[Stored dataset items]
+-------+
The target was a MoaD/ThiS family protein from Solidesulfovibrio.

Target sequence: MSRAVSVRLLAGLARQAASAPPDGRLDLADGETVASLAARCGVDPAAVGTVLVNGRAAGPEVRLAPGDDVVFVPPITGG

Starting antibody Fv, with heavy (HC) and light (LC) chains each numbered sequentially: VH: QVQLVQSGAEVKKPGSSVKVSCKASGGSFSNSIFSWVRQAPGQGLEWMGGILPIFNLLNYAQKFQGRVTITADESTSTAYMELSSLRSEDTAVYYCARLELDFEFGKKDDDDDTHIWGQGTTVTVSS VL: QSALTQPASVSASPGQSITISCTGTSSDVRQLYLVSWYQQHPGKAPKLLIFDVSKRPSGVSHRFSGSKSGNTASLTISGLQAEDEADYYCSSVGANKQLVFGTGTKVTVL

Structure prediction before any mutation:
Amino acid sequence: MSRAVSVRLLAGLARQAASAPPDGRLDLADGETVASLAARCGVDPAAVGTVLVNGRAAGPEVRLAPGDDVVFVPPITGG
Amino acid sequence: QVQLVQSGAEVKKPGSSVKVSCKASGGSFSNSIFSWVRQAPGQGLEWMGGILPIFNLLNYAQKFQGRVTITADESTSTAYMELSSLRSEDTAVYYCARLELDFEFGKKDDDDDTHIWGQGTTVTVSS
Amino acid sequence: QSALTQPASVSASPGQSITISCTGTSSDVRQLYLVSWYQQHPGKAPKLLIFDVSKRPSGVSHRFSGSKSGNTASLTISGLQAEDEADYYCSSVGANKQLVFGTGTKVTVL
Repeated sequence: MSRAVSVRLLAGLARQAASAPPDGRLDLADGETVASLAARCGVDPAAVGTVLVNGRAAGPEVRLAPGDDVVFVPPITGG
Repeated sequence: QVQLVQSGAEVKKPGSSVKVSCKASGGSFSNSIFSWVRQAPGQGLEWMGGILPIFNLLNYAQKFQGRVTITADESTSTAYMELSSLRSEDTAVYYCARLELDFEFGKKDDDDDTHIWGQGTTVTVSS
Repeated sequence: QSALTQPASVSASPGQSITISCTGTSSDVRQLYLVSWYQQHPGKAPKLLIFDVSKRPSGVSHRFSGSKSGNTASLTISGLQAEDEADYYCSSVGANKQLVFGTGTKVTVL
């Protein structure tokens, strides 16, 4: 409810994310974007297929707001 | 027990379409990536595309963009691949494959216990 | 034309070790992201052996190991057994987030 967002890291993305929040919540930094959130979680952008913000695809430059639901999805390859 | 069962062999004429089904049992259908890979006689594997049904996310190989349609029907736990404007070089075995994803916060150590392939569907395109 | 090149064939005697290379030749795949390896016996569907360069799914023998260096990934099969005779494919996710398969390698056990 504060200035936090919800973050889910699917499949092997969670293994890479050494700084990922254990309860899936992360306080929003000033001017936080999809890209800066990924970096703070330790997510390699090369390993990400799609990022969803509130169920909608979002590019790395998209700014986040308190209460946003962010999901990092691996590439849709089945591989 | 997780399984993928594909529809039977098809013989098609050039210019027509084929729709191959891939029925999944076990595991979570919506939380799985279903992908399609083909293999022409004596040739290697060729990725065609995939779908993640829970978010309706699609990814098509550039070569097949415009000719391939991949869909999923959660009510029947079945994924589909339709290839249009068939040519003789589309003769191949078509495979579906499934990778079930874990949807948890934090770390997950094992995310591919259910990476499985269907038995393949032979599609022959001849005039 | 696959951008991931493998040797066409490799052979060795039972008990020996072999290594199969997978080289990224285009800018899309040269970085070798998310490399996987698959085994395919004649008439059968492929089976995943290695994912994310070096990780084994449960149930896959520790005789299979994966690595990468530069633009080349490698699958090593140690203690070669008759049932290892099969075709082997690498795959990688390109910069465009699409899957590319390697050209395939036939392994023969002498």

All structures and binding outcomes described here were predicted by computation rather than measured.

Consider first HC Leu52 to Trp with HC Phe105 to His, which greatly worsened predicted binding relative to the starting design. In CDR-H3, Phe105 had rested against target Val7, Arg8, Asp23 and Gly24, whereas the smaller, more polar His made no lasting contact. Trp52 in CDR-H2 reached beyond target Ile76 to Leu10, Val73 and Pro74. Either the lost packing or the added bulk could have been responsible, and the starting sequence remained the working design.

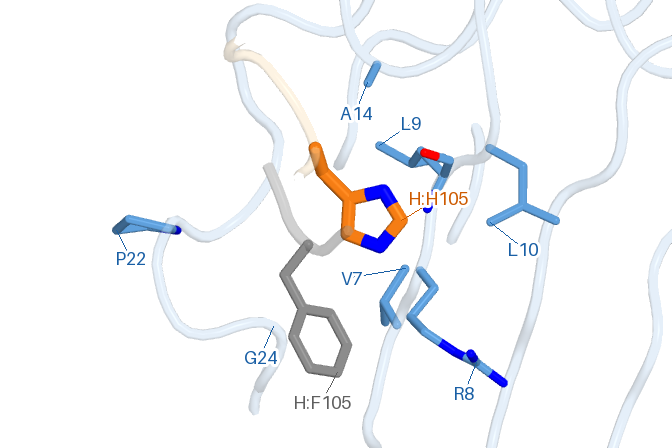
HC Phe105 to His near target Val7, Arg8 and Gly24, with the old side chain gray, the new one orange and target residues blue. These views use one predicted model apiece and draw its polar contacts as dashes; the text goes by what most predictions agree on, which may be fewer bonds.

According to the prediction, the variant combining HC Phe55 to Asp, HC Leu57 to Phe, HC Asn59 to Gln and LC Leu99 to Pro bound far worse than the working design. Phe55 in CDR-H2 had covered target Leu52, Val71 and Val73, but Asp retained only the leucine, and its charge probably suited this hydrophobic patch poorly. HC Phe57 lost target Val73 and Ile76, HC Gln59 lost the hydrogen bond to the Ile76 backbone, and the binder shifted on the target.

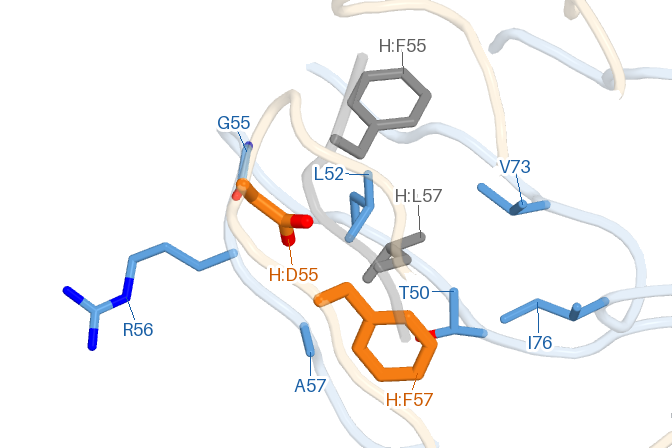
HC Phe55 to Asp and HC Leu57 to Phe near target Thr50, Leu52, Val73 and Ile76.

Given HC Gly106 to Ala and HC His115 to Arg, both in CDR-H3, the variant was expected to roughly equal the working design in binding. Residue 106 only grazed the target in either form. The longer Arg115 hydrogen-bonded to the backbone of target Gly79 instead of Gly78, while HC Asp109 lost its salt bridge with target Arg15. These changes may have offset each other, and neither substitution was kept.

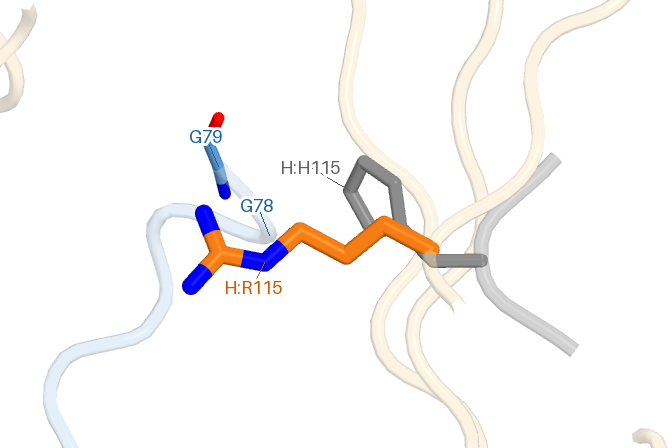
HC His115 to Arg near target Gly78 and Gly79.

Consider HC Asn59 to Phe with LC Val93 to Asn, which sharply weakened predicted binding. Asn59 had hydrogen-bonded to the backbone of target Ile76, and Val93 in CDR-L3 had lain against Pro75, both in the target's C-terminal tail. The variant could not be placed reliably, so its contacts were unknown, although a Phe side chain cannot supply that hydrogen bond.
+-------+
Write the number of lines in the data above that contain the word "Amino", and add nothing to it.

3